**What to produce**
In the entries below, find each line bearing the string "SPFVPENARLLRRVEFDMGDSRLIIEIYEDENGNRYYSIERTDPDDDRTQVLQLLSLPSGRIIGRVDGEEFVLDLAQ" and copy it.

Records drawn from a dataset
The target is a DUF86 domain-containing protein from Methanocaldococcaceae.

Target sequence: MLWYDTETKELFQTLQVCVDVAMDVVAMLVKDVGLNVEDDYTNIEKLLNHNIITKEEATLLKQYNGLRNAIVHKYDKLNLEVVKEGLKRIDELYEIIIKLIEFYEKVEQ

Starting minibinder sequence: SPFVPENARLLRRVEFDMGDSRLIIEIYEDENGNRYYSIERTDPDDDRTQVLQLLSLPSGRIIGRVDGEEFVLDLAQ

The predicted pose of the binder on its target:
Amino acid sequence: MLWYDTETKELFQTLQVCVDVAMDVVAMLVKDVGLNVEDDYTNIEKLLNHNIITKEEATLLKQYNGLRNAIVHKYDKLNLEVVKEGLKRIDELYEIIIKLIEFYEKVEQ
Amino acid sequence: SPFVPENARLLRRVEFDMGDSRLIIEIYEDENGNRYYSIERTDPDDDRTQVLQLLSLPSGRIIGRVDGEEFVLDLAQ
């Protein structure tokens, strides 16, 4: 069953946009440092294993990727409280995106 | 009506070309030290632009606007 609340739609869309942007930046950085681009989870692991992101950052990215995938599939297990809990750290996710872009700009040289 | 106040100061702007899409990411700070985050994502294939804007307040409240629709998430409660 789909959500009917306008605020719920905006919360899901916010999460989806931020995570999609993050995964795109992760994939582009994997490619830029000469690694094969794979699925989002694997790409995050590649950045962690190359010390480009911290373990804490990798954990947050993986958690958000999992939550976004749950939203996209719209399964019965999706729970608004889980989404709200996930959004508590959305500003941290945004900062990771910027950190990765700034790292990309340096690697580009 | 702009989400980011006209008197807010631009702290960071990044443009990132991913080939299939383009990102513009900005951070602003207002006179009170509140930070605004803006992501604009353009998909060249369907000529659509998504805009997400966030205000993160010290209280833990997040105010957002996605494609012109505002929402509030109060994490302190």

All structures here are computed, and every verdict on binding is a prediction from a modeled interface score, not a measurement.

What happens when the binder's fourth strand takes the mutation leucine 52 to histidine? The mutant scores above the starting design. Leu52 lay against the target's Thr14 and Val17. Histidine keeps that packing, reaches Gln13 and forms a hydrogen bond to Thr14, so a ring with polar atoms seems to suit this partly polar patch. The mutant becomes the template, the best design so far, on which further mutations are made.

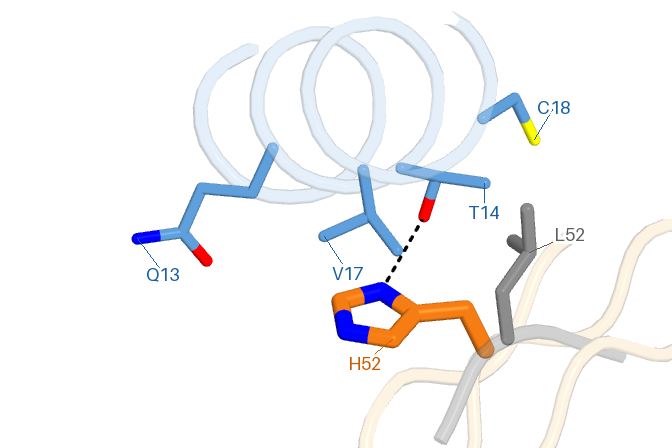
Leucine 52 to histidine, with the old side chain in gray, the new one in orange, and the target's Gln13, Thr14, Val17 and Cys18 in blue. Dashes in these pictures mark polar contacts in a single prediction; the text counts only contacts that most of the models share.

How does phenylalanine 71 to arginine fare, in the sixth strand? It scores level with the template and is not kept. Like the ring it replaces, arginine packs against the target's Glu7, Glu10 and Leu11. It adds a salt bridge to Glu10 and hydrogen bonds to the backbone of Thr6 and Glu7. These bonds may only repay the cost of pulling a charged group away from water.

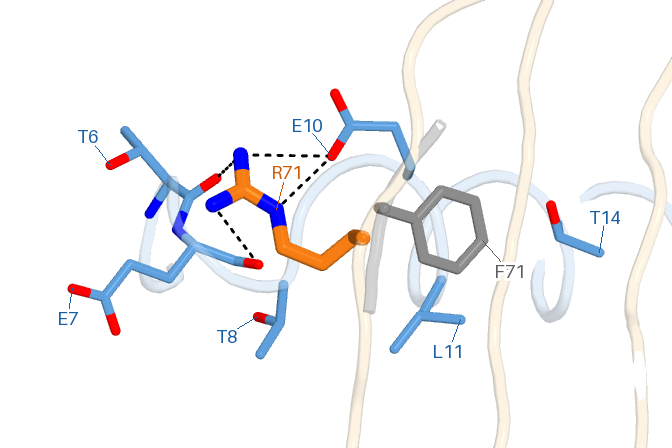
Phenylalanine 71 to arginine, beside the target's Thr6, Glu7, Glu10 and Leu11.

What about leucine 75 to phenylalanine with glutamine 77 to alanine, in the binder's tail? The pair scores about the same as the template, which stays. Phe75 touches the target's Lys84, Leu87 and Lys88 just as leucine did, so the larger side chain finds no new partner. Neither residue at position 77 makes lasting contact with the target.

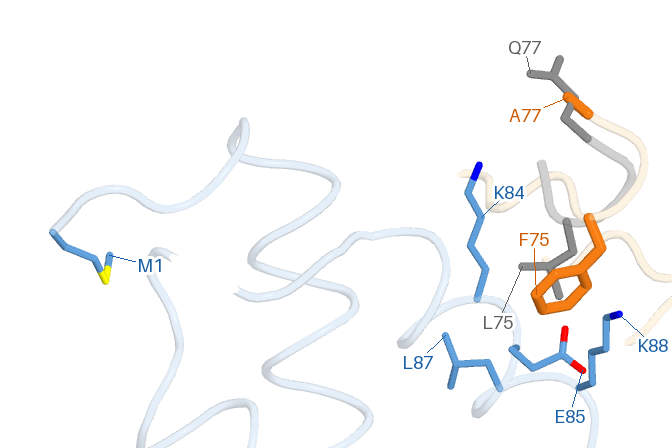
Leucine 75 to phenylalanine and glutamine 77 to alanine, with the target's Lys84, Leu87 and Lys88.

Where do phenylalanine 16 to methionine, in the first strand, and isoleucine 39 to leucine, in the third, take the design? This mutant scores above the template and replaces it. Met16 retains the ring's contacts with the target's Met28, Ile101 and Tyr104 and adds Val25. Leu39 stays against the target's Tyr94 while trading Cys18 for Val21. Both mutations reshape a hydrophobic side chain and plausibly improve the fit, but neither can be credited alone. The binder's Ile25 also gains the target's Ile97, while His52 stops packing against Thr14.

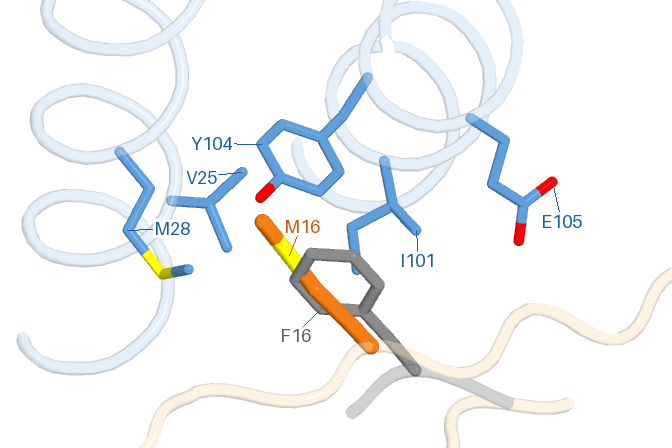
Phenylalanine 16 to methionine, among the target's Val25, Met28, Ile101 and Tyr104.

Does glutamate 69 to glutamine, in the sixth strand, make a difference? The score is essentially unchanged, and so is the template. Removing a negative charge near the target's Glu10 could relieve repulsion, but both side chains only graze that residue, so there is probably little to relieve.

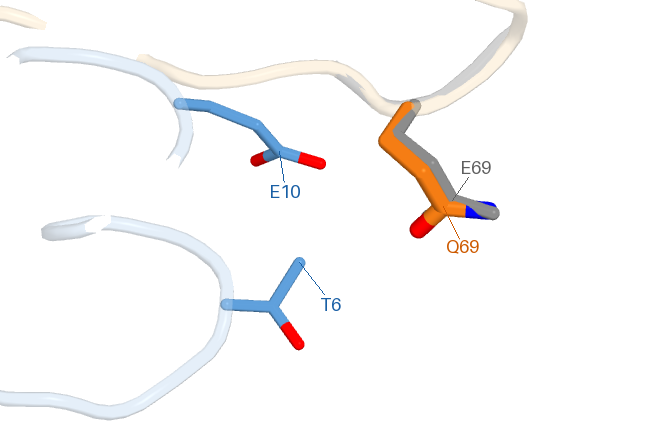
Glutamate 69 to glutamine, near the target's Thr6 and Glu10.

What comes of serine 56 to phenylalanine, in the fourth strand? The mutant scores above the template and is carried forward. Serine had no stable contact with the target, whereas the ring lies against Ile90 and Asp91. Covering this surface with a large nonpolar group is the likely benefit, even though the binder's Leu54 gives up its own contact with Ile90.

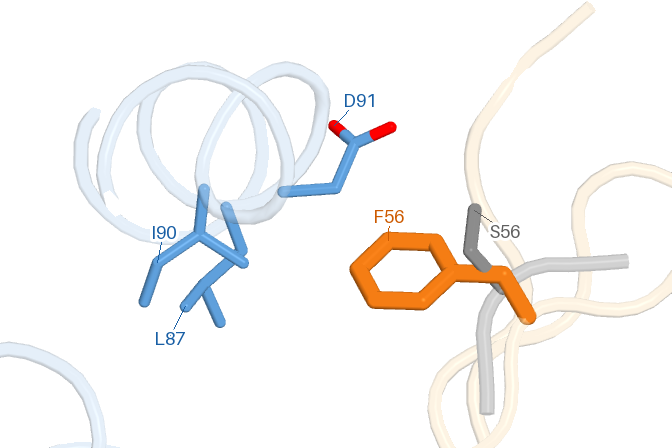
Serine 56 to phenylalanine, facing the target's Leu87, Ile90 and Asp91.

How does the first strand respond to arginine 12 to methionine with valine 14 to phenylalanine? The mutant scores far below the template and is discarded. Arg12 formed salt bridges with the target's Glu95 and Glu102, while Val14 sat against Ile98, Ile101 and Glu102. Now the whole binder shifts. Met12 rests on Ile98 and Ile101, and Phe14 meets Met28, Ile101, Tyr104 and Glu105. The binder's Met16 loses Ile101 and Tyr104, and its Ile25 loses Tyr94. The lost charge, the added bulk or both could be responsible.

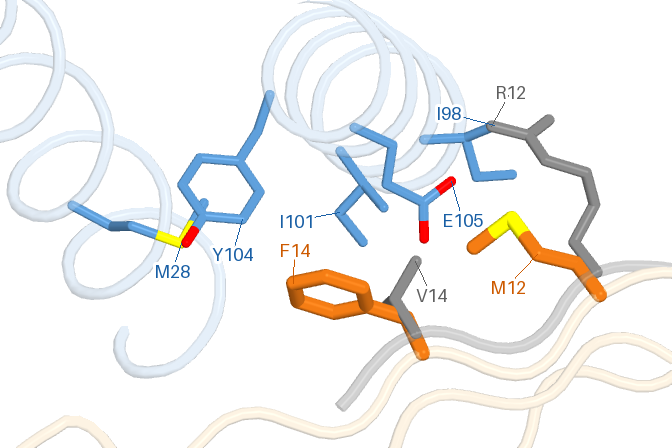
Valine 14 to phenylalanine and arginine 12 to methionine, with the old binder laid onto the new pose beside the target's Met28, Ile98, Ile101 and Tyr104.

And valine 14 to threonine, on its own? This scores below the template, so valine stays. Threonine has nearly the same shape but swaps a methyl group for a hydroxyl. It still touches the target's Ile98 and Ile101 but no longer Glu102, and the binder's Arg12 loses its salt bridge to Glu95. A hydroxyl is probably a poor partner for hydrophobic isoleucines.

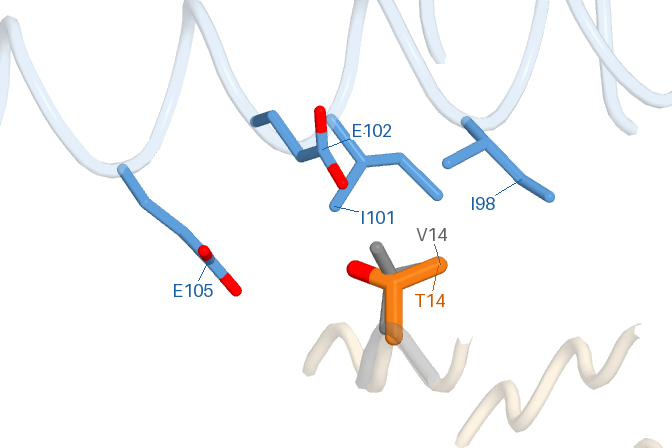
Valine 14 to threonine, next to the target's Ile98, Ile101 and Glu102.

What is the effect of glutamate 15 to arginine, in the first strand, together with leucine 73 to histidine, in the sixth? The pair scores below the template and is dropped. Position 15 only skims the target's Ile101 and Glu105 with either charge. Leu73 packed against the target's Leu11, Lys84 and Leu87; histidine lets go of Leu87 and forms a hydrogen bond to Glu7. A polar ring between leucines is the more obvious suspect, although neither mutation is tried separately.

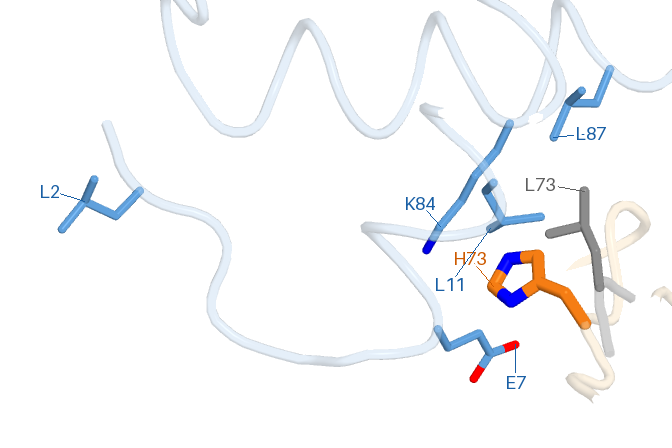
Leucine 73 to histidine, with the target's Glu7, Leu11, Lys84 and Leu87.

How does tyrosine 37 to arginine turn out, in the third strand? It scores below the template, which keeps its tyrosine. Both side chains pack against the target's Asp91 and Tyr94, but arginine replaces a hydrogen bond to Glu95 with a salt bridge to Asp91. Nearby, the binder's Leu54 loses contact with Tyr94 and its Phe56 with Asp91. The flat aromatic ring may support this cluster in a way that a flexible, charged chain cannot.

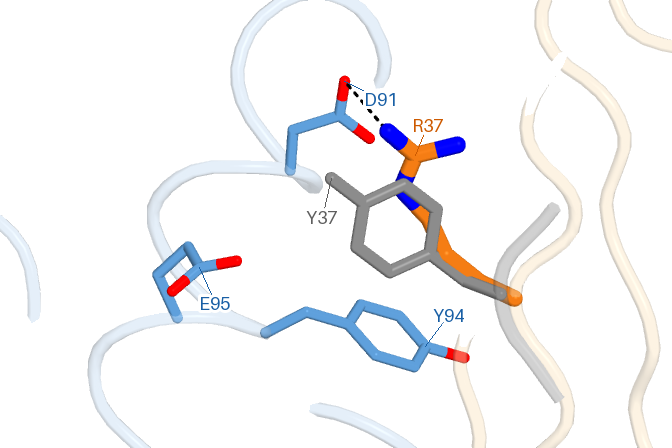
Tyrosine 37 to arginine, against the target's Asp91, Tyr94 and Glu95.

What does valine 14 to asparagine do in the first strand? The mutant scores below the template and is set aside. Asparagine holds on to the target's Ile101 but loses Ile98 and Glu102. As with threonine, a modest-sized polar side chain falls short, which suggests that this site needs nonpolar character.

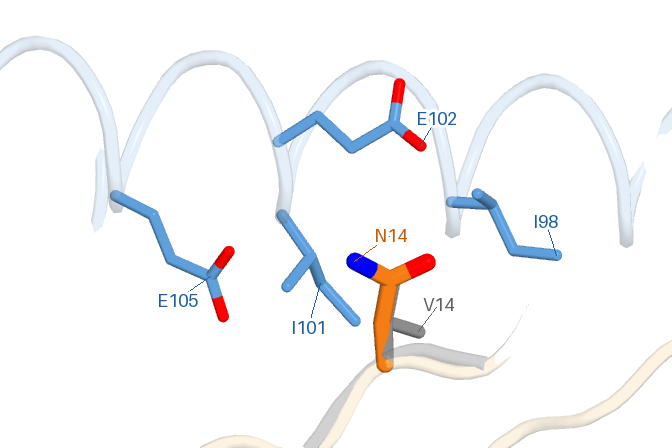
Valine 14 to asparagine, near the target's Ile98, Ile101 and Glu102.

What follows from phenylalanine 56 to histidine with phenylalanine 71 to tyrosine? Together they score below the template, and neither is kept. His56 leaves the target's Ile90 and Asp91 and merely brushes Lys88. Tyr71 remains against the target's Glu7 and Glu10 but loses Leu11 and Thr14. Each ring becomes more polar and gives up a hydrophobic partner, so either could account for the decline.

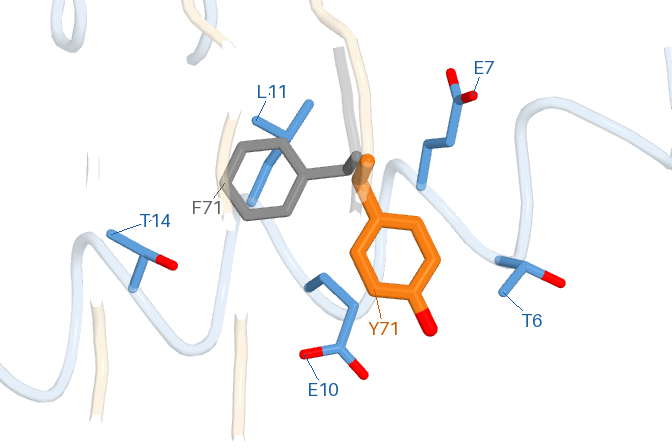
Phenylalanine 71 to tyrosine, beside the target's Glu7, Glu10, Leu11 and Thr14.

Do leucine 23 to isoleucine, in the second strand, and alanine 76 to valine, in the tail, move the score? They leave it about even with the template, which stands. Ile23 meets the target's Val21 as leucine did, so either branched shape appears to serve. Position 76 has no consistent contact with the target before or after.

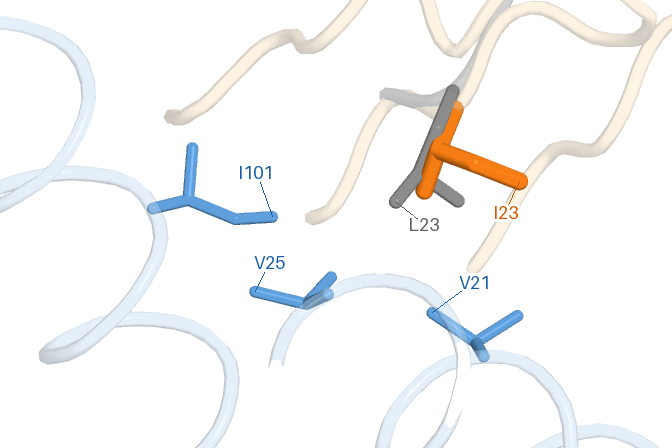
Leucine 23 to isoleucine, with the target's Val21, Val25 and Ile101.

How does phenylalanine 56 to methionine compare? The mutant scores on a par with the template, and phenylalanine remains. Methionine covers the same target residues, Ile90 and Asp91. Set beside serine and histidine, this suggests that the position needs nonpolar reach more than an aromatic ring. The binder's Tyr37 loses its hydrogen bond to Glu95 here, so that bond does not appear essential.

**Written answer**
Starting minibinder sequence: SPFVPENARLLRRVEFDMGDSRLIIEIYEDENGNRYYSIERTDPDDDRTQVLQLLSLPSGRIIGRVDGEEFVLDLAQ
Amino acid sequence: SPFVPENARLLRRVEFDMGDSRLIIEIYEDENGNRYYSIERTDPDDDRTQVLQLLSLPSGRIIGRVDGEEFVLDLAQ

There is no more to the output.